Hulot's sister worries about her brother and the bad influence he exerts on Gérard. She wants to set him up with her ​​neighbor, and therefore organized a party at her house. Hulot, who is regularly at loggerheads with the technique, but inadvertently causes chaos and bursts the party. Even the attempt to give a job in Monsieur Hulot Arpels company fails; sausage -like structures are produced instead of rubber hoses through carelessness Hulot.
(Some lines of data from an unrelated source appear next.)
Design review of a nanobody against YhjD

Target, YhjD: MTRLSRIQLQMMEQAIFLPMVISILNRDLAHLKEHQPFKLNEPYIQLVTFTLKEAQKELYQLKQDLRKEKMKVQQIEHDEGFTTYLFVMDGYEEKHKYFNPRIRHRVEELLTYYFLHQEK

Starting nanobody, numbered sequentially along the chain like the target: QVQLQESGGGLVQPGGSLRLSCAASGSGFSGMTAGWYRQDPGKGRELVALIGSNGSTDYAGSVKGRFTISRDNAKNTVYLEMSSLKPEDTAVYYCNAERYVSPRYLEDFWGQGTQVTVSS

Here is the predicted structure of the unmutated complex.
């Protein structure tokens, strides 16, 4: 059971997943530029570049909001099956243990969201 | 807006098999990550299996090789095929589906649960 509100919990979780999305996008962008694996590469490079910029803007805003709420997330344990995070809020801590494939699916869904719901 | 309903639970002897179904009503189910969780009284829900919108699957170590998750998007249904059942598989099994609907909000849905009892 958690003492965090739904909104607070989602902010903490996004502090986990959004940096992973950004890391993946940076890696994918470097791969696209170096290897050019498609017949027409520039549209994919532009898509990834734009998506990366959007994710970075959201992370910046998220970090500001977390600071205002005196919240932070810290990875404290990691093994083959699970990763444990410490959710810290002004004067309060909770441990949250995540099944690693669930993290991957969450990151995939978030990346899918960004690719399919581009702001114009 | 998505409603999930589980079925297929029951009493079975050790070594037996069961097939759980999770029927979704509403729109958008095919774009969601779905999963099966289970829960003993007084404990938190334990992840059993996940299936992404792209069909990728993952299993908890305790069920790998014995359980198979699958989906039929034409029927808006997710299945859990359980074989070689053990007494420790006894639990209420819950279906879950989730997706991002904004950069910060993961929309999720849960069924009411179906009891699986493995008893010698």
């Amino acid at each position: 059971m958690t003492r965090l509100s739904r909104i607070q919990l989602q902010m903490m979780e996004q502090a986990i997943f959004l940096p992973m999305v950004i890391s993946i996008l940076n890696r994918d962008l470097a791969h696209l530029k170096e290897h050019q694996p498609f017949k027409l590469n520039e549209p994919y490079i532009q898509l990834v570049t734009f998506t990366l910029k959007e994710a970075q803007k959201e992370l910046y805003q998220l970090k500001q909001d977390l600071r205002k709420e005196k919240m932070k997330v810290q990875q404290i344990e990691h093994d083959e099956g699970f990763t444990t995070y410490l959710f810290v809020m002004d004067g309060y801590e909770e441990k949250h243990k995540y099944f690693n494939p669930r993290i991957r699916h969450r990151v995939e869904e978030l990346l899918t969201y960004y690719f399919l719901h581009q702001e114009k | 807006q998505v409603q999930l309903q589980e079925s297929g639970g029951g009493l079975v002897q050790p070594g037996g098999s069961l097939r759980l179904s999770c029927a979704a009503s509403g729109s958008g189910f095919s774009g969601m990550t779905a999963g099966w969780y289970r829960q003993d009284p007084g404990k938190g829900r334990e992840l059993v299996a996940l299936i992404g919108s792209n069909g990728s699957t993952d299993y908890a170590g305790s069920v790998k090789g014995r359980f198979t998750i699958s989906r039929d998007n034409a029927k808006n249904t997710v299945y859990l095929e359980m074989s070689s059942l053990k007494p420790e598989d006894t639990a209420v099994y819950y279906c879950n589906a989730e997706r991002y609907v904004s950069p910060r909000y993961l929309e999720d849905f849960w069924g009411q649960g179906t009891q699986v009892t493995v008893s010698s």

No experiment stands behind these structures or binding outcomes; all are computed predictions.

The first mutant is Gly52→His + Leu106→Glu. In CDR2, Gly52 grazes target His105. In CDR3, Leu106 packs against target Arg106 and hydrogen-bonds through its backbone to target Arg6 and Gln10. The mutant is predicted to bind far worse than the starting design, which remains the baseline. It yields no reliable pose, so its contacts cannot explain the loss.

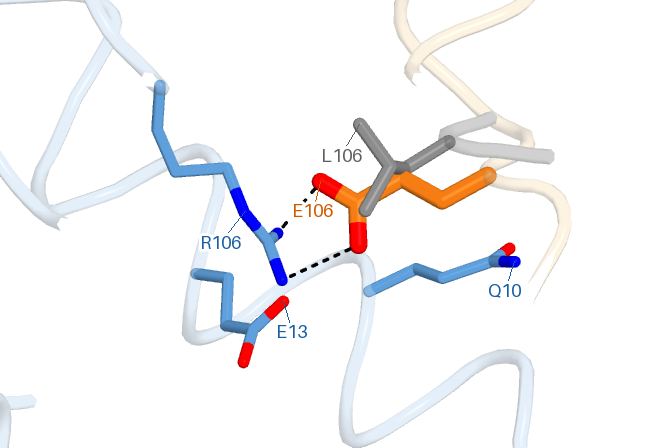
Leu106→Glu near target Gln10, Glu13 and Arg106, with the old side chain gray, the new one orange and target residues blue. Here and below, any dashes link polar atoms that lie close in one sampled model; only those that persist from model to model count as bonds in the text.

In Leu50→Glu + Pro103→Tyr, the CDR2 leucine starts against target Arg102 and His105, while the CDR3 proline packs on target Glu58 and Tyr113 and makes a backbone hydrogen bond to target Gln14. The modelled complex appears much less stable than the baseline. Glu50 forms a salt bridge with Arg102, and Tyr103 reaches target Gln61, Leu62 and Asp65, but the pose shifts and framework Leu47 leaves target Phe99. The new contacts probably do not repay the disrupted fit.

When they find on their wedding night Hulot in her living room on a design sofa asleep, decide Arpels, finally get rid of him. Monsieur Hulot Arpel sent as a representative of the company to North Africa. The next day, Gerard and his father Hulot accompany you to the airport, where Gérard must say goodbye to his uncle. In the end, father and son reconcile, as a passer, they play together in the parking lot a prank.

Genesis

After the great artistic and financial success of the Mr. Hulot's Holiday, it took five years to Jacques Tati had finished his third feature film. Financial independence allowed him to produce my uncle himself. New partner in the Constitution of the screenplay was Jacques Lagrange, who was primarily responsible for the storyboard drawings. With it succeeded Tati to develop a sophisticated visual concept, in which the old world, represented by the district in which Hulot lives, and the modern world, represented by the House of Arpels, meet. My uncle has significantly more visual gags as Tati's earlier films, the round window in the house the night Arpels to eyes, watching Hulot's battle with the garden gate critical. As in The Mr. Hulot's Holiday is Tati a noise for comic effects. My uncle is very dialogue -heavy in comparison to his other films. The plot of the film has a higher priority than usual.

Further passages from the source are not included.